Source data
+ + +
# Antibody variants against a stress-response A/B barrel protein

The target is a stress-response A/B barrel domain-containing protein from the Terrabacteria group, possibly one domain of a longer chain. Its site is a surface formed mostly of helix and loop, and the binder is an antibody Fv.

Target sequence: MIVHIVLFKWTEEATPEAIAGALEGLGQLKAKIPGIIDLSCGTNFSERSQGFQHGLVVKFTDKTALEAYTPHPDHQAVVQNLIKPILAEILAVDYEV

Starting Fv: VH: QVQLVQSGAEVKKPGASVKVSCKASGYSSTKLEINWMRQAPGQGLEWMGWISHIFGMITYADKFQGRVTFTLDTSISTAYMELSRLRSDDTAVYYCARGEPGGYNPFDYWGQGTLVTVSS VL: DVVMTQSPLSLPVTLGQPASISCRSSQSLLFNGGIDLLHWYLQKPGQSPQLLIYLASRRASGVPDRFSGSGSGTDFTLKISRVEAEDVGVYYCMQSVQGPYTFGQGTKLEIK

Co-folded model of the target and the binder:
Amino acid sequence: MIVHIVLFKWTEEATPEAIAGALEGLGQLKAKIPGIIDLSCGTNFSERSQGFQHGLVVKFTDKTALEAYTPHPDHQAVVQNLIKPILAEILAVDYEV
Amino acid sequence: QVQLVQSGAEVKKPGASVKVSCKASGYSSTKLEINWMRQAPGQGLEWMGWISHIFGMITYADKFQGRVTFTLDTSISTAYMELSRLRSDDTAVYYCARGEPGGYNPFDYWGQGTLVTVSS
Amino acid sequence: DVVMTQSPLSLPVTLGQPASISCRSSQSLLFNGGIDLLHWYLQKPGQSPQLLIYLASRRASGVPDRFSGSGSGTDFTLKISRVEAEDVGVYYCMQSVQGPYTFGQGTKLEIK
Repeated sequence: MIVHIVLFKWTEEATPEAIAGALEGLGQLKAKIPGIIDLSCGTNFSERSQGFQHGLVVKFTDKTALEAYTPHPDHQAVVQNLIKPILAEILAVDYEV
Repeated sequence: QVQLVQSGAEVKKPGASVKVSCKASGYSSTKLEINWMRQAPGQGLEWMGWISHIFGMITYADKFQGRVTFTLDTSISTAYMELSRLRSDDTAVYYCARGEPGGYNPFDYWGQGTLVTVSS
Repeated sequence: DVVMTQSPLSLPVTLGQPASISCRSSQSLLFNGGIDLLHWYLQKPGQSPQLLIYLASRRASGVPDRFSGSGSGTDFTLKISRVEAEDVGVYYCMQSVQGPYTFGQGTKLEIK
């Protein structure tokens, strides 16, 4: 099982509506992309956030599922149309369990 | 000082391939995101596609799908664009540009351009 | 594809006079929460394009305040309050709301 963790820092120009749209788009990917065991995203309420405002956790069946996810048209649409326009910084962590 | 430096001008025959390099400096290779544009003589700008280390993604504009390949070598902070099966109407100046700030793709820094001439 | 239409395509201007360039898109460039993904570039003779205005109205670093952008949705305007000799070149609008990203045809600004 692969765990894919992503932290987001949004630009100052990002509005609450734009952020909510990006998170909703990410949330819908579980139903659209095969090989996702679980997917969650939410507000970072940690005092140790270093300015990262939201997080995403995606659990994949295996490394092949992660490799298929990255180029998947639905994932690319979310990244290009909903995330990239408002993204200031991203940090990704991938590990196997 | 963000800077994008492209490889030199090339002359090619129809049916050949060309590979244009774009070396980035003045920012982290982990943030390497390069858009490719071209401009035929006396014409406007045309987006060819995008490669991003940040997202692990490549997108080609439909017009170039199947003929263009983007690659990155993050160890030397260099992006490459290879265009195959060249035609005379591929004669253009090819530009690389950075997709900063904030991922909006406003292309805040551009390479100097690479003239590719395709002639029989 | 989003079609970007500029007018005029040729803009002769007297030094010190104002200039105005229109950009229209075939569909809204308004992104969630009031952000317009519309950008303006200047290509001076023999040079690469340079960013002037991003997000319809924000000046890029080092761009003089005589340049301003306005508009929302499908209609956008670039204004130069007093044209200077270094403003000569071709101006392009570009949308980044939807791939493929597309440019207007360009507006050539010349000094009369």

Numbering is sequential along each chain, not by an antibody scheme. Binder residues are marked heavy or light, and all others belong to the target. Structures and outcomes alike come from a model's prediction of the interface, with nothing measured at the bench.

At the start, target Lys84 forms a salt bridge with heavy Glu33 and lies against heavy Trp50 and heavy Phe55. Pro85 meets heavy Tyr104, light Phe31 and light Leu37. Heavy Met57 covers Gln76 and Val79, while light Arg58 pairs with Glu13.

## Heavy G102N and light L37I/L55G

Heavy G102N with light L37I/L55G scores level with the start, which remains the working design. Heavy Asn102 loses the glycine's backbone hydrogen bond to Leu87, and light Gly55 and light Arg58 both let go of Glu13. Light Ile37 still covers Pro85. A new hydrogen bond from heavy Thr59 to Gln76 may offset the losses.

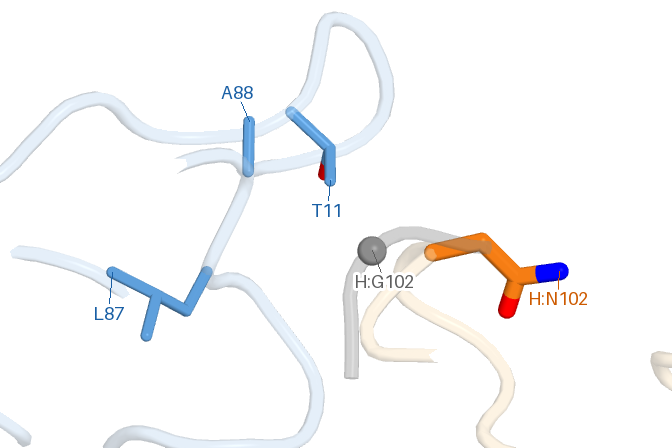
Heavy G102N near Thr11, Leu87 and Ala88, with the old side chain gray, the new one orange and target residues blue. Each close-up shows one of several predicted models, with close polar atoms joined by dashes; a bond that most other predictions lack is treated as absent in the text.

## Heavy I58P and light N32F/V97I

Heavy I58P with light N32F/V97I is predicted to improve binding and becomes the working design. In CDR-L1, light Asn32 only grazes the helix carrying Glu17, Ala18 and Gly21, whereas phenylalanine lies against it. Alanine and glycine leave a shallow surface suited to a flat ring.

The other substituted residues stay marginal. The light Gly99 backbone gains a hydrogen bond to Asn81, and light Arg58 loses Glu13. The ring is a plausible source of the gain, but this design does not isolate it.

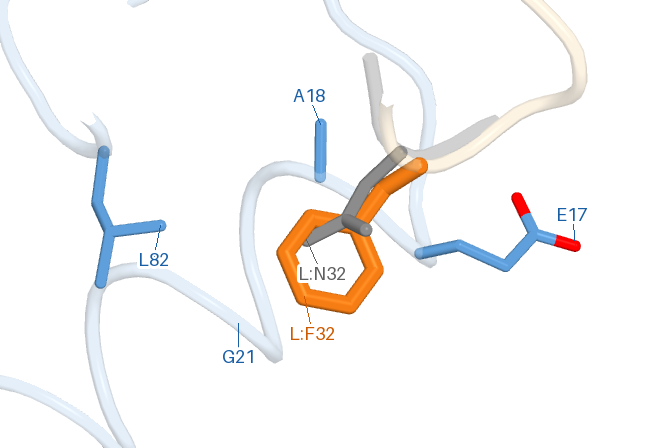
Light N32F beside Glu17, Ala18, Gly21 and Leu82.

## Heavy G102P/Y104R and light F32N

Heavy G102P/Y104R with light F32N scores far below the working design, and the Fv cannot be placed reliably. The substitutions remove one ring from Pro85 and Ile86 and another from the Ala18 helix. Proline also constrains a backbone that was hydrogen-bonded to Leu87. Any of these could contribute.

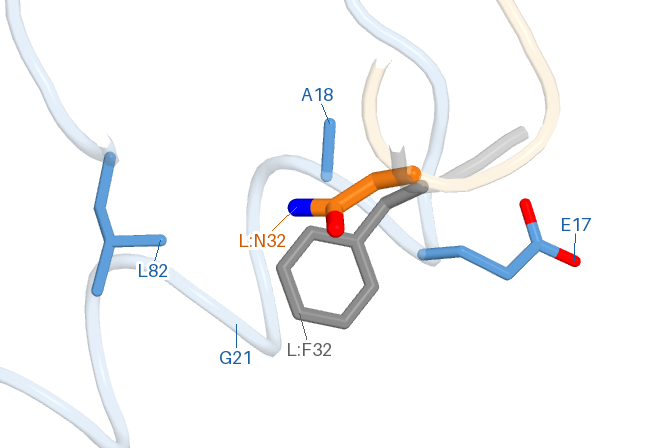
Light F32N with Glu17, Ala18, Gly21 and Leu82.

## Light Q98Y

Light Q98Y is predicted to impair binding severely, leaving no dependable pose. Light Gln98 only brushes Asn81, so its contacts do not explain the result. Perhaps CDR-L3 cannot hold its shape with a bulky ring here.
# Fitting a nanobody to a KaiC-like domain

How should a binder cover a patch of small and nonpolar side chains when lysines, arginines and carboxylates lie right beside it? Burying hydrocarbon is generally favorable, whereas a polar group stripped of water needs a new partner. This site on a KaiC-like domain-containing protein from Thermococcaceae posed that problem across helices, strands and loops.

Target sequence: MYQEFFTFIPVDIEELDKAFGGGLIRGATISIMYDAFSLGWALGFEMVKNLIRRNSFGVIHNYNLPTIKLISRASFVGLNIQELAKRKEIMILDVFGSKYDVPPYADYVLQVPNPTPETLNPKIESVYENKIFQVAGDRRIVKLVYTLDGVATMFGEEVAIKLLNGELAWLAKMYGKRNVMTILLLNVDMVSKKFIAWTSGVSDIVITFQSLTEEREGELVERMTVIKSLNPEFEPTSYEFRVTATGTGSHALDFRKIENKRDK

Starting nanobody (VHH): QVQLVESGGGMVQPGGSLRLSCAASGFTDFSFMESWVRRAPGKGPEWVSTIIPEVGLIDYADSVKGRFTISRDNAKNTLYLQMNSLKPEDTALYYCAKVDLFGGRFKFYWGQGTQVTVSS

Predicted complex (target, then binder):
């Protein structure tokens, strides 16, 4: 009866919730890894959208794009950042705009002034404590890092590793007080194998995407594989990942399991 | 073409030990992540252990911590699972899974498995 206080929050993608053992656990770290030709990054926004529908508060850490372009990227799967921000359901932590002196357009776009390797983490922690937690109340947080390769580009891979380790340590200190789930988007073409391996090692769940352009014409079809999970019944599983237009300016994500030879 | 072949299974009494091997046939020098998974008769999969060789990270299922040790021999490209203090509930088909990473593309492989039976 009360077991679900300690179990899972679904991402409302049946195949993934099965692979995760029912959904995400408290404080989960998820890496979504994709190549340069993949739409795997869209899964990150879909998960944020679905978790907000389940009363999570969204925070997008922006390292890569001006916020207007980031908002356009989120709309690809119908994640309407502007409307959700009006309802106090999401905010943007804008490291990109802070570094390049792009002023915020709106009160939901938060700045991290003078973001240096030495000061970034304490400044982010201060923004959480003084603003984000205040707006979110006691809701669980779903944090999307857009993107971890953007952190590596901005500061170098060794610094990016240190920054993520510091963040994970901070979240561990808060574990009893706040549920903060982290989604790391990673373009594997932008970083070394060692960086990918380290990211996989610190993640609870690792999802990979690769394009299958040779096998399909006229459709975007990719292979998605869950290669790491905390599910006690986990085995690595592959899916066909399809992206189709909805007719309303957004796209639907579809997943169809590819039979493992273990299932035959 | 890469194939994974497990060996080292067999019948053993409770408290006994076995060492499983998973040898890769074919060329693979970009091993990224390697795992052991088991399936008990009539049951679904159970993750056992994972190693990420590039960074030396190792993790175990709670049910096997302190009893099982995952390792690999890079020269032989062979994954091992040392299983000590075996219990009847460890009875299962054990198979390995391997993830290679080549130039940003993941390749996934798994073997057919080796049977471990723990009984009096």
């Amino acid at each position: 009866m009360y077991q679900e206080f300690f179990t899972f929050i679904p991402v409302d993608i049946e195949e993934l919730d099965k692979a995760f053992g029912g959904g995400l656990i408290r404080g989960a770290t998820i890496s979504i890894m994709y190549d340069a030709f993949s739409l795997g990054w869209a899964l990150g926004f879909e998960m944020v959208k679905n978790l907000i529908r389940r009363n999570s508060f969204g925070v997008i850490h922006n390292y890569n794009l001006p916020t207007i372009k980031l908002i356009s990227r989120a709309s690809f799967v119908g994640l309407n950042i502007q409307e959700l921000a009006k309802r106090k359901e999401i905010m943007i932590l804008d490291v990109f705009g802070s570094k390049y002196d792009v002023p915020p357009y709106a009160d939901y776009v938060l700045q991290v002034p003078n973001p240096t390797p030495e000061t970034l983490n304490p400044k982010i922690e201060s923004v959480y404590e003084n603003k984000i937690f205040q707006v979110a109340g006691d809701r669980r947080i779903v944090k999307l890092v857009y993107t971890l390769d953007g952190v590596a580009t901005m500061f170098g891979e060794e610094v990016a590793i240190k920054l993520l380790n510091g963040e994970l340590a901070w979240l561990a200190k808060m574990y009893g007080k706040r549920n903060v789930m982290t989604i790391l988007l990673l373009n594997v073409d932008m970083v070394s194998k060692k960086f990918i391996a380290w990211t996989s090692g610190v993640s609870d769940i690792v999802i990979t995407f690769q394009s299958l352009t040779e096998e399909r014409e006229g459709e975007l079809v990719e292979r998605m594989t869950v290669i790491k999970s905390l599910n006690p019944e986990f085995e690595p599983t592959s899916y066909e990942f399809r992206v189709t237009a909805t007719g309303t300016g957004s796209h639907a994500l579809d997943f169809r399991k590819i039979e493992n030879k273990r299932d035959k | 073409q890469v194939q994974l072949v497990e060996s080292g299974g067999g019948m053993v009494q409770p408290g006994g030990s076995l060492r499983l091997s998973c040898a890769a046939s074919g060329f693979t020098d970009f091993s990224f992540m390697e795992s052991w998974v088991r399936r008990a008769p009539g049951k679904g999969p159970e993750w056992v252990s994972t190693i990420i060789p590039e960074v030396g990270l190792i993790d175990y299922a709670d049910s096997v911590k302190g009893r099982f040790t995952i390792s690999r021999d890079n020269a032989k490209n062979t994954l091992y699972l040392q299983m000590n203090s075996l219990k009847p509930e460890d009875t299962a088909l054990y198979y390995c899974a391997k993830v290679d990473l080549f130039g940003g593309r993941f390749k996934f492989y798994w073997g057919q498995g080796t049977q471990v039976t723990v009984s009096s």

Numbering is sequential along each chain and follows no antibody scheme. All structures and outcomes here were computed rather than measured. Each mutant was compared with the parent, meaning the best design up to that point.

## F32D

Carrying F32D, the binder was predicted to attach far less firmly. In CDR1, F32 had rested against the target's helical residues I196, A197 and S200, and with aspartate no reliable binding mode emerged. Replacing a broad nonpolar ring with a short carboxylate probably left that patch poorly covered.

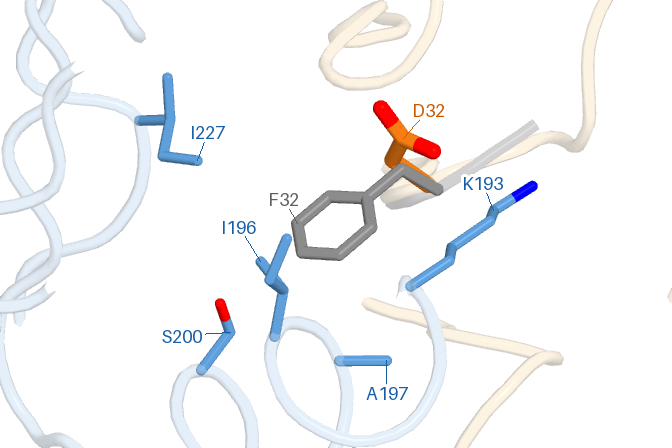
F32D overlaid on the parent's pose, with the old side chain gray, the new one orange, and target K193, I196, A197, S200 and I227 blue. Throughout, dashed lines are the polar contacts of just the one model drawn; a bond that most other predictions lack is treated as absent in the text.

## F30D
+ + +
(Directions for this task): Using the records above, copy every line that has the word "design" in it.

(Solved problem):
Heavy G102N with light L37I/L55G scores level with the start, which remains the working design. Heavy Asn102 loses the glycine's backbone hydrogen bond to Leu87, and light Gly55 and light Arg58 both let go of Glu13. Light Ile37 still covers Pro85. A new hydrogen bond from heavy Thr59 to Gln76 may offset the losses.
Heavy I58P with light N32F/V97I is predicted to improve binding and becomes the working design. In CDR-L1, light Asn32 only grazes the helix carrying Glu17, Ala18 and Gly21, whereas phenylalanine lies against it. Alanine and glycine leave a shallow surface suited to a flat ring.
The other substituted residues stay marginal. The light Gly99 backbone gains a hydrogen bond to Asn81, and light Arg58 loses Glu13. The ring is a plausible source of the gain, but this design does not isolate it.
Heavy G102P/Y104R with light F32N scores far below the working design, and the Fv cannot be placed reliably. The substitutions remove one ring from Pro85 and Ile86 and another from the Ala18 helix. Proline also constrains a backbone that was hydrogen-bonded to Leu87. Any of these could contribute.
Numbering is sequential along each chain and follows no antibody scheme. All structures and outcomes here were computed rather than measured. Each mutant was compared with the parent, meaning the best design up to that point.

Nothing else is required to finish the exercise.